Melayani seluruh siswa yang sedang makan dan berjajan di sana. Suatu ketika, saat
jam istirahat dan makan, denias mengantarkan hidangan kepada siswa-siswa
tersebut. Denias dalam menjalankan tugasnya kembali mendapat perlakuan yang
kurang baik dari Noel. Denias dijatuhkan oleh Noel, denias tidak menghiraukannya,
tapi Noel malah mengajaknya berkelahi. Denias maunya dipukul oleh Noel, tapi kali
ini ia sedikit membela diri. Piring yang masih ada di genggaman tangannya, ia
jadikan alat untuk menangkis pukulan Noel. Tangan Noel pun patah dan berdarah
sebab menghantam piring. Denias merasa bersalah. Dalam hatinya, terbersit rasa
salah yang begitu besar. Ia beranggapan bahwa telah melanggar nasehat Bu Sam.

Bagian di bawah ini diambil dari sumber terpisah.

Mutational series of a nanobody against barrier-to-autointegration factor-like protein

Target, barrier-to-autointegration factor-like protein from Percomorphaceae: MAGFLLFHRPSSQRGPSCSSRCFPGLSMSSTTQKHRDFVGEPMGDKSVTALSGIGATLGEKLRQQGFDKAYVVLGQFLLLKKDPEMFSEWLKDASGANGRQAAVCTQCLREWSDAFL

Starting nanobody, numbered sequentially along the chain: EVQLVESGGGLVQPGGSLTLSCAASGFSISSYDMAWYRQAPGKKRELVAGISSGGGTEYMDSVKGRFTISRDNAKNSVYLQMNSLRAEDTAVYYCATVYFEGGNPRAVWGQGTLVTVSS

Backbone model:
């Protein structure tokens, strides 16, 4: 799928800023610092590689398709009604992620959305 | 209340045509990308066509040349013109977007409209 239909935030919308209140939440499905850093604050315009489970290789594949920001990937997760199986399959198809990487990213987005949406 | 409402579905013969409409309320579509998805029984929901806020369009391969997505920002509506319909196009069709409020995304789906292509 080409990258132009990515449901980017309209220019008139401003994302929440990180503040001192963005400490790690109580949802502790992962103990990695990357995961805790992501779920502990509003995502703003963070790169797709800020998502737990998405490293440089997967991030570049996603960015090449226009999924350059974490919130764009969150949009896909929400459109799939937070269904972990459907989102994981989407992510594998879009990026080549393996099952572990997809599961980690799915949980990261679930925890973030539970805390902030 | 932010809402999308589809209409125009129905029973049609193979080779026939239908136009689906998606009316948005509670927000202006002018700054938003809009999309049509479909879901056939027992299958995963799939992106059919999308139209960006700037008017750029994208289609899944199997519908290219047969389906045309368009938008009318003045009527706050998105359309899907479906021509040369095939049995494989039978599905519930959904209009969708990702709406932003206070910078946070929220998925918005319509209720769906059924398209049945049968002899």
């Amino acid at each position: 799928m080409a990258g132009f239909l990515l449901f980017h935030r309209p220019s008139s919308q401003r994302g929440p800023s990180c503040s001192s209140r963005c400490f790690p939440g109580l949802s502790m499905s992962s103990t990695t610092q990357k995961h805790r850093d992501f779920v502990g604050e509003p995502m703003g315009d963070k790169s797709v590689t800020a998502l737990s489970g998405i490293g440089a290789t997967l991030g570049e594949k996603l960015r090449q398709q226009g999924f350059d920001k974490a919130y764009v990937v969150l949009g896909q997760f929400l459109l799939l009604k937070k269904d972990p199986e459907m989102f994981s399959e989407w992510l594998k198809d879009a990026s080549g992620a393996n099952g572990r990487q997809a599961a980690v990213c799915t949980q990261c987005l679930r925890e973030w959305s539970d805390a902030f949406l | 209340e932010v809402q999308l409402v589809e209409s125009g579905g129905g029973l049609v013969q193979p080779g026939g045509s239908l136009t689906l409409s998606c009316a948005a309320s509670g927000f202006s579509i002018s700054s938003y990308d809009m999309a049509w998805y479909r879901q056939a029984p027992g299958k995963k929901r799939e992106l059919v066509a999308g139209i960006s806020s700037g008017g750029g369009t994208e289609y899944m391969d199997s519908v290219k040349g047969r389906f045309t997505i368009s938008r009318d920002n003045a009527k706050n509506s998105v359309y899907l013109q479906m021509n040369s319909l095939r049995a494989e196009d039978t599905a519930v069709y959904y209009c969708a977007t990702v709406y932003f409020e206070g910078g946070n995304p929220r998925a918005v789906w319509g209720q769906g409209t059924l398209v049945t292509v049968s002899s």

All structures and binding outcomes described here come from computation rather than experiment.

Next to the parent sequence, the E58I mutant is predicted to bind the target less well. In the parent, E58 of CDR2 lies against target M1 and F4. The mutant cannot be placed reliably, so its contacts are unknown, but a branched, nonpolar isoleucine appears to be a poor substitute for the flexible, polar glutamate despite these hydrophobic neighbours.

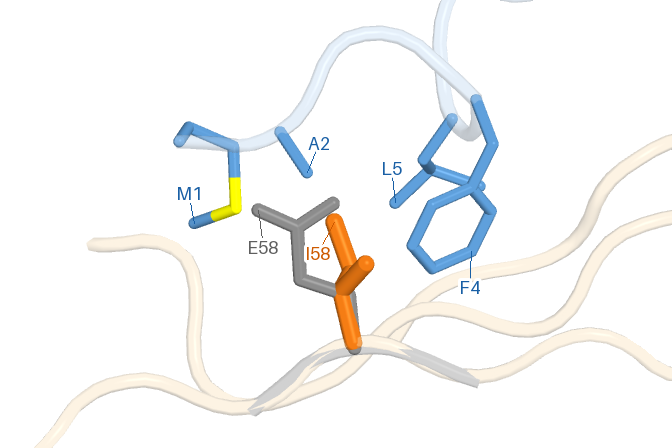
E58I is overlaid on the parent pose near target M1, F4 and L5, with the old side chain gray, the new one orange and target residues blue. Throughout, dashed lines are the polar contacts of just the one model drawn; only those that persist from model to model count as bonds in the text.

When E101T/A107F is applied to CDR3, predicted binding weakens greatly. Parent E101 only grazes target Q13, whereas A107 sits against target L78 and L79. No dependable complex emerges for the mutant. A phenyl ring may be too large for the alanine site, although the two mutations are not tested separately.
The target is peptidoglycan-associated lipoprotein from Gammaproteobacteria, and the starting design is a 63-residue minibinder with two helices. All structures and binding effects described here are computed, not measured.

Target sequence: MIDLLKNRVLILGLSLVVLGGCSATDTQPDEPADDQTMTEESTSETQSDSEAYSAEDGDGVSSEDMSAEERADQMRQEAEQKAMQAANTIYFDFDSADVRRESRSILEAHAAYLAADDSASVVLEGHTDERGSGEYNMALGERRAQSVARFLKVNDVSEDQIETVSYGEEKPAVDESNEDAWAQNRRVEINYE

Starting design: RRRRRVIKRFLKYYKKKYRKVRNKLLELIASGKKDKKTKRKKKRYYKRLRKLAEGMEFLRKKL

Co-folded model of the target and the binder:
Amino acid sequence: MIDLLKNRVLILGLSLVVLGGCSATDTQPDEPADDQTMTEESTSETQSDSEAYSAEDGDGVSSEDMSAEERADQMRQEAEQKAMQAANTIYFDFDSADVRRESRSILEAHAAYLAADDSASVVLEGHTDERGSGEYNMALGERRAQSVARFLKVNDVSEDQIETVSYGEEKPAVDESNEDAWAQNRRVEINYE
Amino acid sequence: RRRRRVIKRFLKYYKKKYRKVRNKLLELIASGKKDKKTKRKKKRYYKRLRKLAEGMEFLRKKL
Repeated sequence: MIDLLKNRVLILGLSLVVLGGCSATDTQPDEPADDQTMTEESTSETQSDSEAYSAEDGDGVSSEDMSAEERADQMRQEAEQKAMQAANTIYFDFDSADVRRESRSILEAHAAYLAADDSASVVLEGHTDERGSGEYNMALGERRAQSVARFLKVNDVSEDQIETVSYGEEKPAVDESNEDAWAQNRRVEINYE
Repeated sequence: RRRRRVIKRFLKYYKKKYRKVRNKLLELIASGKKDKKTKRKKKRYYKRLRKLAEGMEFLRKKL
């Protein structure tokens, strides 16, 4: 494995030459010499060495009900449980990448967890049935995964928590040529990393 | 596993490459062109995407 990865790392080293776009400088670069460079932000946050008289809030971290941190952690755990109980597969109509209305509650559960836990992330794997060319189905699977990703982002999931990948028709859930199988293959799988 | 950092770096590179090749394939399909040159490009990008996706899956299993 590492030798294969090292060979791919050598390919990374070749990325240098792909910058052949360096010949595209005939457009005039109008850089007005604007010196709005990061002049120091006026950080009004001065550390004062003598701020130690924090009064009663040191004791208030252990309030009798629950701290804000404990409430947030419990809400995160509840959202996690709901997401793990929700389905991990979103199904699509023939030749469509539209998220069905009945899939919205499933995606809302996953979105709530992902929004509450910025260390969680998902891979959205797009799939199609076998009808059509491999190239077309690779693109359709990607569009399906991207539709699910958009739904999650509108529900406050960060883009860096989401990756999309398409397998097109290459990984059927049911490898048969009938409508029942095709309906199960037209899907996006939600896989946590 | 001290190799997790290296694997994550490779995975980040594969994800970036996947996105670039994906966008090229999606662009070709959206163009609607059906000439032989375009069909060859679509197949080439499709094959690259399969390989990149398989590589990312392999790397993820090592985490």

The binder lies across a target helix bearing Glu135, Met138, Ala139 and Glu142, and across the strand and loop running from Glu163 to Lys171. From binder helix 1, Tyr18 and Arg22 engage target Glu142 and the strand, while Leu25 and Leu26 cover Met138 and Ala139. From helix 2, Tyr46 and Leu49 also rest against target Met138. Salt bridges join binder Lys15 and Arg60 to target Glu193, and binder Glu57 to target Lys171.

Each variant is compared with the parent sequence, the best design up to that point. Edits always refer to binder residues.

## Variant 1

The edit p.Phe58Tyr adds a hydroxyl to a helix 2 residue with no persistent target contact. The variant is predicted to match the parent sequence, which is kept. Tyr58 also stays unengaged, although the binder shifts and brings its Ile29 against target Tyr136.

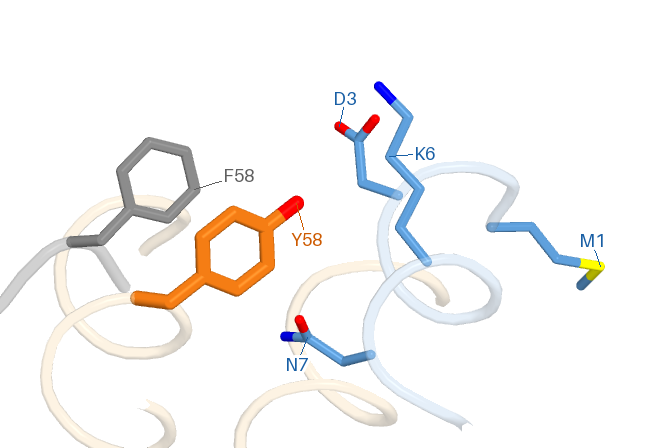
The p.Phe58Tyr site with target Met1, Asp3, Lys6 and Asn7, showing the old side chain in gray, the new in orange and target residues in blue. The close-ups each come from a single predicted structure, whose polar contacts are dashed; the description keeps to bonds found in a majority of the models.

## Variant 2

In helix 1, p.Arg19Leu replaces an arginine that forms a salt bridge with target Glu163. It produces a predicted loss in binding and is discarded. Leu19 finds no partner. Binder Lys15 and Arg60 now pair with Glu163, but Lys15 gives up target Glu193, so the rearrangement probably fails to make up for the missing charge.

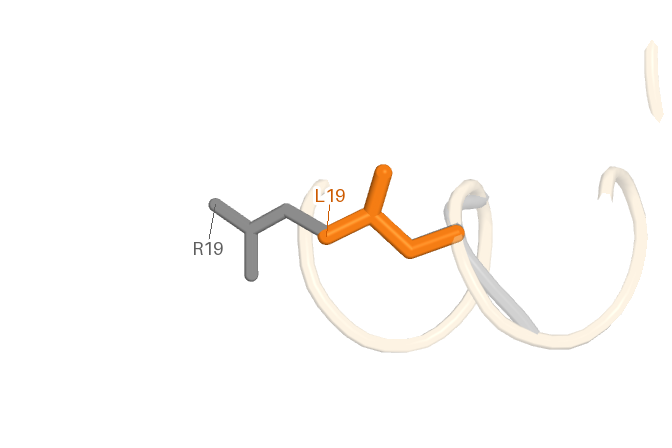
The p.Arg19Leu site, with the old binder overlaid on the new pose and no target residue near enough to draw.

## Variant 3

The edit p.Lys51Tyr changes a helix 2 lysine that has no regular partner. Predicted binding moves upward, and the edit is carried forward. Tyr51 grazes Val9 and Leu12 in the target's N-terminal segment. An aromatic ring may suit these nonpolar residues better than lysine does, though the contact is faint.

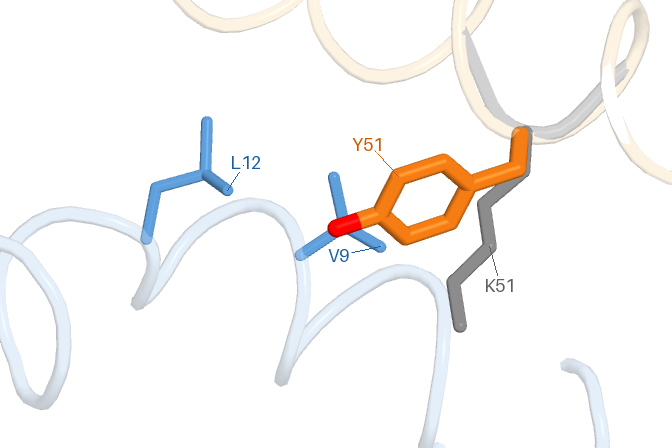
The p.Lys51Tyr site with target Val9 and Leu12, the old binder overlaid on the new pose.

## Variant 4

Dan ia pasti tidak akan diterima bersekolah di tempat itu. ia kemudian berlari
kencang keluar. Entah kemana ia pergi. Sungguh jauh ia berlari. Bu Sam mencarinya
kesana-kemari, namun tidak kunjung menemukannya. Denias pada saat itu
berencana untuk kembali ke kampung halamannya. Ia putus asa. Ia merasa bahwa
impian dan cita-citanya untuk bersekolah kini telah pupus oleh satu kesalahan yang
dilakukannya, yaitu dengan melukai Noel. Denias adalah anak yang berbudi baik. Ia
tidak lupa dengan orang yang menolongnya. Dalam kepedihan hati dan
keputusasaannya, ia masih menyempatkan diri berpamitan kepada Bu Sam. Ia
berpamit untuk pulang ke kampung halamannya. Saat itulah, Denias mendapat
kabar gembira dari Bu Sam, bahwa ia diterima bersekolah di tempat itu. Hati Denias
berbunga-bunga. Impian dan cita-citanya kini tercapai juga. Ia pun mengurungkan
niatnya untuk pulang ke kampung halamannya. Ia bersekolah dan mulai mengukir
masa depannya. Denias menari di atas awan.